PM Takaichi Naik, Jepang Bakal Punya Militer Seperti Era PD II Lagi?
- Sanae Takaichi resmi menjadi Perdana Menteri perempuan pertama Jepang. Ia bertekad memperkuat pertahanan nasional dengan menaikkan anggaran militer dan mendorong revisi Pasal 9 Konstitusi.

Muhammad Imam Hatami
Author


JAKARTA, TRENASIA.ID - Sanae Takaichi resmi menjabat sebagai Perdana Menteri ke-104 Jepang, sekaligus menjadi perempuan pertama yang menduduki jabatan tertinggi dalam sejarah politik Negeri Sakura.
Politisi konservatif dari Partai Demokrat Liberal (LDP) ini memenangkan pemungutan suara di parlemen dengan 237 suara di majelis rendah dan 125 suara di majelis tinggi.
Langkah Takaichi menandai perubahan besar dalam arah kebijakan Jepang. Dengan latar belakang politik nasionalis dan sikap keras terhadap isu keamanan, Takaichi bertekad membawa Jepang ke posisi yang lebih tegas dalam pertahanan dan geopolitik Asia Timur.
Dilansir laman Forbes, Rabu, 22 Oktober 2025, dalam pidato perdananya, Takaichi menegaskan rencana untuk menaikkan anggaran militer Jepang dari 1% menjadi 2% dari PDB, serta mendorong amandemen Pasal 9 Konstitusi Jepang.
Baca juga : Abaikan Purbaya, BI Pilih Tahan Suku Bunga 4,75 Persen
Pasal ini, yang dikenal sebagai “Pasal Perdamaian”, lahir pasca-Perang Dunia II di bawah pengawasan Amerika Serikat, dan secara tegas melarang Jepang memiliki angkatan perang serta berperang sebagai alat diplomasi negara.

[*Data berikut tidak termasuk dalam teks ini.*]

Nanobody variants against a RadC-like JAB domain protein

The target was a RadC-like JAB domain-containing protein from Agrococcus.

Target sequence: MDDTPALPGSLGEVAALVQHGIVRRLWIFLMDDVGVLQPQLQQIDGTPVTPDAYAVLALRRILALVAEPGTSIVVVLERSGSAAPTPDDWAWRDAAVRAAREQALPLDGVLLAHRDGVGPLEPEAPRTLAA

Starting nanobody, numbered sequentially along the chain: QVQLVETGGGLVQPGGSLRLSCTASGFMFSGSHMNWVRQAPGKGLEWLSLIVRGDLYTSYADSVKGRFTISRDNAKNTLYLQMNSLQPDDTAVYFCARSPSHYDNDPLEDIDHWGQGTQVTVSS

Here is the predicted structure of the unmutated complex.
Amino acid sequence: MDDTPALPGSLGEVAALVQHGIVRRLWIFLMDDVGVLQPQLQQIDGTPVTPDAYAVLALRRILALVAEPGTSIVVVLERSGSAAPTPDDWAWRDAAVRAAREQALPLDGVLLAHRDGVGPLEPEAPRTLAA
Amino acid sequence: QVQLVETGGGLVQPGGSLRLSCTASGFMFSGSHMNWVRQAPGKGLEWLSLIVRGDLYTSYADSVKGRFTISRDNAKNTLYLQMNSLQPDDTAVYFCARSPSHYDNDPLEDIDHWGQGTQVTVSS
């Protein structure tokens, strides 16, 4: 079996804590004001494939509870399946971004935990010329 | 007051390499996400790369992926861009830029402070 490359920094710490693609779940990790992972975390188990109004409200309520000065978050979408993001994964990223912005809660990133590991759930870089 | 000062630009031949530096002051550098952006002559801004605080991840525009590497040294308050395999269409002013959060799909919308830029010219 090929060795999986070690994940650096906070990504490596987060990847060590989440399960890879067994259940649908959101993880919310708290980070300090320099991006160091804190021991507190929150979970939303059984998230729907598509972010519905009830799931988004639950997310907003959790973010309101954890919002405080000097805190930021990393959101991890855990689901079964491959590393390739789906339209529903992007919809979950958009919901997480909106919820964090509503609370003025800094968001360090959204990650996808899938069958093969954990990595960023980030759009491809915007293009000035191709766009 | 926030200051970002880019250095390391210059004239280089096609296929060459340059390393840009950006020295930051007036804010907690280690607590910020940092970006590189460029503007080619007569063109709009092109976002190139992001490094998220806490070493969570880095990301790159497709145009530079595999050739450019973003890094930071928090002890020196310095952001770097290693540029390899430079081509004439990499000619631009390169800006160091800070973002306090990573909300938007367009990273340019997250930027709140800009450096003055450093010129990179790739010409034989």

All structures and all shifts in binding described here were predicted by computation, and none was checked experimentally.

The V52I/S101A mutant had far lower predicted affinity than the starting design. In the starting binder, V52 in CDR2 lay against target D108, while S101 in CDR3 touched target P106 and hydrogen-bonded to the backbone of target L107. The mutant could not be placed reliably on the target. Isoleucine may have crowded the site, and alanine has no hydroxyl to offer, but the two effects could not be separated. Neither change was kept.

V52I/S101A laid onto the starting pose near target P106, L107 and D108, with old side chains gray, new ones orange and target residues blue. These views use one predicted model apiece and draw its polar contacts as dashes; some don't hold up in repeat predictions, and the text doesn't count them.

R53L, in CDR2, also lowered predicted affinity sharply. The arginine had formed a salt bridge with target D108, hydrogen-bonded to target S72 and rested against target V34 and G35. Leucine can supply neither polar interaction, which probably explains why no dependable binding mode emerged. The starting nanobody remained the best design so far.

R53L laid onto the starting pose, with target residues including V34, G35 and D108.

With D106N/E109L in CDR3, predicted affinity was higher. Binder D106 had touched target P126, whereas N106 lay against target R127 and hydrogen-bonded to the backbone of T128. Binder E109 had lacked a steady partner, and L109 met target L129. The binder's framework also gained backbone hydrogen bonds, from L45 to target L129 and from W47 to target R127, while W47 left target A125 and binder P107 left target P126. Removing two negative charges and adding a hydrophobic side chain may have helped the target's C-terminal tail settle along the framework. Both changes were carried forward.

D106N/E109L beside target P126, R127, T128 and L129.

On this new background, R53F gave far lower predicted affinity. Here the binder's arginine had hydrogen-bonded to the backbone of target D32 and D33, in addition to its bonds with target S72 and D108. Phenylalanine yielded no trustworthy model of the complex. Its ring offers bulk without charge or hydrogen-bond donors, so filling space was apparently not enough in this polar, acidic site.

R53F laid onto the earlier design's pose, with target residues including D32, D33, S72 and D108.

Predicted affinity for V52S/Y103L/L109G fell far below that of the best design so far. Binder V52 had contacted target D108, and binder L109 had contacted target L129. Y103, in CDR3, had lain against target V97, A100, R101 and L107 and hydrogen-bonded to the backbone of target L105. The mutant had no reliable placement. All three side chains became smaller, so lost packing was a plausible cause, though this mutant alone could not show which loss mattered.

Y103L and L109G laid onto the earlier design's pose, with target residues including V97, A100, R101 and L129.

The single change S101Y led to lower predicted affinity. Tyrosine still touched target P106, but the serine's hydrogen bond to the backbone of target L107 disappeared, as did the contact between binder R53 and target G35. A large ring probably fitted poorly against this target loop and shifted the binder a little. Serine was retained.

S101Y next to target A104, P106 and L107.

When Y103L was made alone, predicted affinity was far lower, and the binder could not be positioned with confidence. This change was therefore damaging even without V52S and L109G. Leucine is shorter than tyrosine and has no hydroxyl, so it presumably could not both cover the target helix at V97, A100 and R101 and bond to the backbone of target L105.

Selama lebih dari tujuh dekade, Pasal 9 menjadi simbol perdamaian Jepang. Namun, di bawah tekanan ancaman regional dari China, Korea Utara, dan Korea Selatan, interpretasi pasal ini mulai melunak. Jepang membentuk Japan Self-Defense Forces (JSDF) sejak 1950-an sebagai kekuatan pertahanan murni, bukan militer ofensif.

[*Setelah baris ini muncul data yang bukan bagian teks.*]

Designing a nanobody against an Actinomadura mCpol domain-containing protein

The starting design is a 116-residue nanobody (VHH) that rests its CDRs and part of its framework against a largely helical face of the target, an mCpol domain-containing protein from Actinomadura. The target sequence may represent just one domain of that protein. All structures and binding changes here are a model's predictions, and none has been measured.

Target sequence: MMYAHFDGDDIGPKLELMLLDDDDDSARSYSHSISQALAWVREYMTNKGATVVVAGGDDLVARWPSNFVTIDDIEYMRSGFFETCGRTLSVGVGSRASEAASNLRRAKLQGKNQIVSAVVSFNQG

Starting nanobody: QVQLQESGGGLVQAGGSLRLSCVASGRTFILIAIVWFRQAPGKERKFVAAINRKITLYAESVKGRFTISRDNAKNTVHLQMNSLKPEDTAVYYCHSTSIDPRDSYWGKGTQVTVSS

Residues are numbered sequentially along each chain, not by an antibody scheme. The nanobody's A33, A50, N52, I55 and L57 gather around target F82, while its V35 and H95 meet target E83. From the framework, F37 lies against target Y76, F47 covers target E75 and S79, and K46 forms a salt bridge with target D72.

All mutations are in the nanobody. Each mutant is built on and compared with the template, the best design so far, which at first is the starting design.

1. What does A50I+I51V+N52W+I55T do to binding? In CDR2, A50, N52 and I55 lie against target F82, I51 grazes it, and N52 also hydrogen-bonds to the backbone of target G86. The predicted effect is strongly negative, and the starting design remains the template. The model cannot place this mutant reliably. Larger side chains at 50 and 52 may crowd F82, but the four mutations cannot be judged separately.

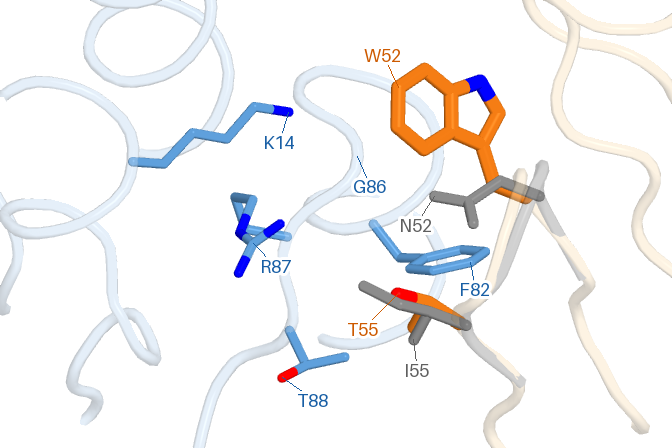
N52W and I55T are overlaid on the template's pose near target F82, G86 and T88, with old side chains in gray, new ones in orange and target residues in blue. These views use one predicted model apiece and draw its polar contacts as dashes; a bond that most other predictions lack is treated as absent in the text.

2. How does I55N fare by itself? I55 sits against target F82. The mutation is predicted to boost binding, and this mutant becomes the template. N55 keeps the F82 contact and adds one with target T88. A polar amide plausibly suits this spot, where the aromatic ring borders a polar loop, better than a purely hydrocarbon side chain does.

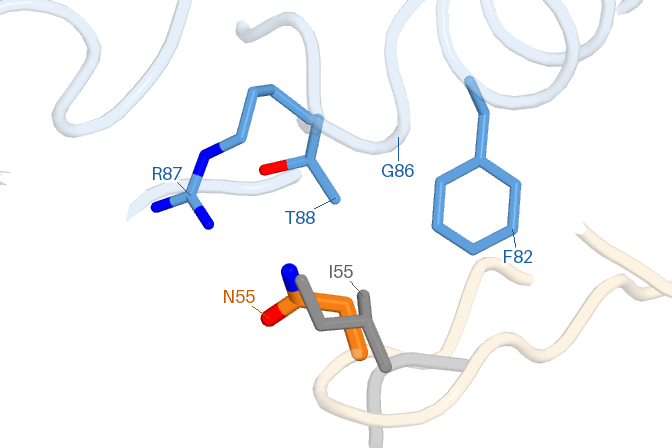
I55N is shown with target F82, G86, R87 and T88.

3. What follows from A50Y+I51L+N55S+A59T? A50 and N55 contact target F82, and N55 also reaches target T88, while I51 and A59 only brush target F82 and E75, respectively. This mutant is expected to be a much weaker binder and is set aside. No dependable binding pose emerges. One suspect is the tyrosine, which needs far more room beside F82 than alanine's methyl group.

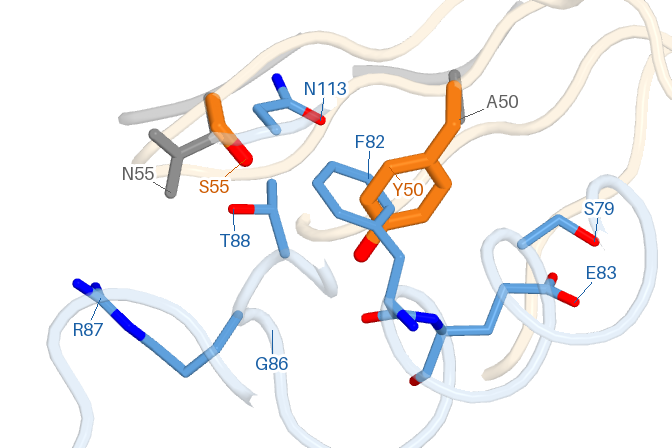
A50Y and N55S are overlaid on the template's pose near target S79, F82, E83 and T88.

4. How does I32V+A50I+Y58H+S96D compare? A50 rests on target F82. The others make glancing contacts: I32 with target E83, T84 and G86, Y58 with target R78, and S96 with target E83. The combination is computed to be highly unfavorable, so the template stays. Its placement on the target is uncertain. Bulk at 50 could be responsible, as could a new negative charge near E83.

Kini, di bawah kepemimpinan Takaichi, langkah menuju remiliterisasi penuh tampak semakin nyata. Ia menilai bahwa Jepang perlu memiliki kemampuan pertahanan yang “nyata dan mandiri” agar tidak sepenuhnya bergantung pada payung keamanan Amerika Serikat.
Kekhawatiran China dan Dampak Geopolitik
Kenaikan Takaichi ke kursi perdana menteri langsung memicu kekhawatiran di Beijing. China menilai kebijakan kerasnya berpotensi menghidupkan kembali semangat militerisme Jepang yang pernah memicu konflik besar di Asia pada era Perang Dunia II.
Media pemerintah China bahkan menyebut bahwa Jepang kini “berada di ambang perubahan bersejarah dalam politik pasca-perang.”
“Kebangkitan Takaichi telah disaksikan dengan cemas di Beijing. Reputasinya sebagai sosok yang gigih dan berani memperjuangkan gagasan remiliterisasi Jepang telah mendahuluinya dan tampaknya telah mengguncang Beijing,” tulis laman Forbes dalam laporannya.
Baca juga : Melemah 13,60 Poin, LQ45 Ditutup di 806,30 Poin
Hubungan Jepang-China selama ini sudah tegang akibat sengketa wilayah di Laut China Timur dan rivalitas ekonomi di kawasan Indo-Pasifik. Dengan Takaichi yang dikenal sebagai tokoh “hawkish”, ketegangan ini diperkirakan akan meningkat, terutama jika amandemen Pasal 9 benar-benar disahkan.
Langkah Sanae Takaichi menandai babak baru dalam sejarah Jepang modern, bukan hanya karena ia menjadi perempuan pertama yang memimpin negara tersebut, tetapi juga karena tekadnya untuk mengubah fondasi konstitusional yang telah membatasi Jepang sejak 1947.
Jika revisi Pasal 9 benar-benar terjadi, Jepang akan memiliki legitimasi penuh untuk membangun kekuatan militer seperti negara besar lainnya. Hal ini berpotensi mengubah keseimbangan kekuatan di Asia Timur, sekaligus menimbulkan pertanyaan besar:
Apakah Jepang sedang menuju kebangkitan militer seperti era Perang Dunia II, atau sekadar menyesuaikan diri dengan dinamika keamanan global yang semakin kompleks?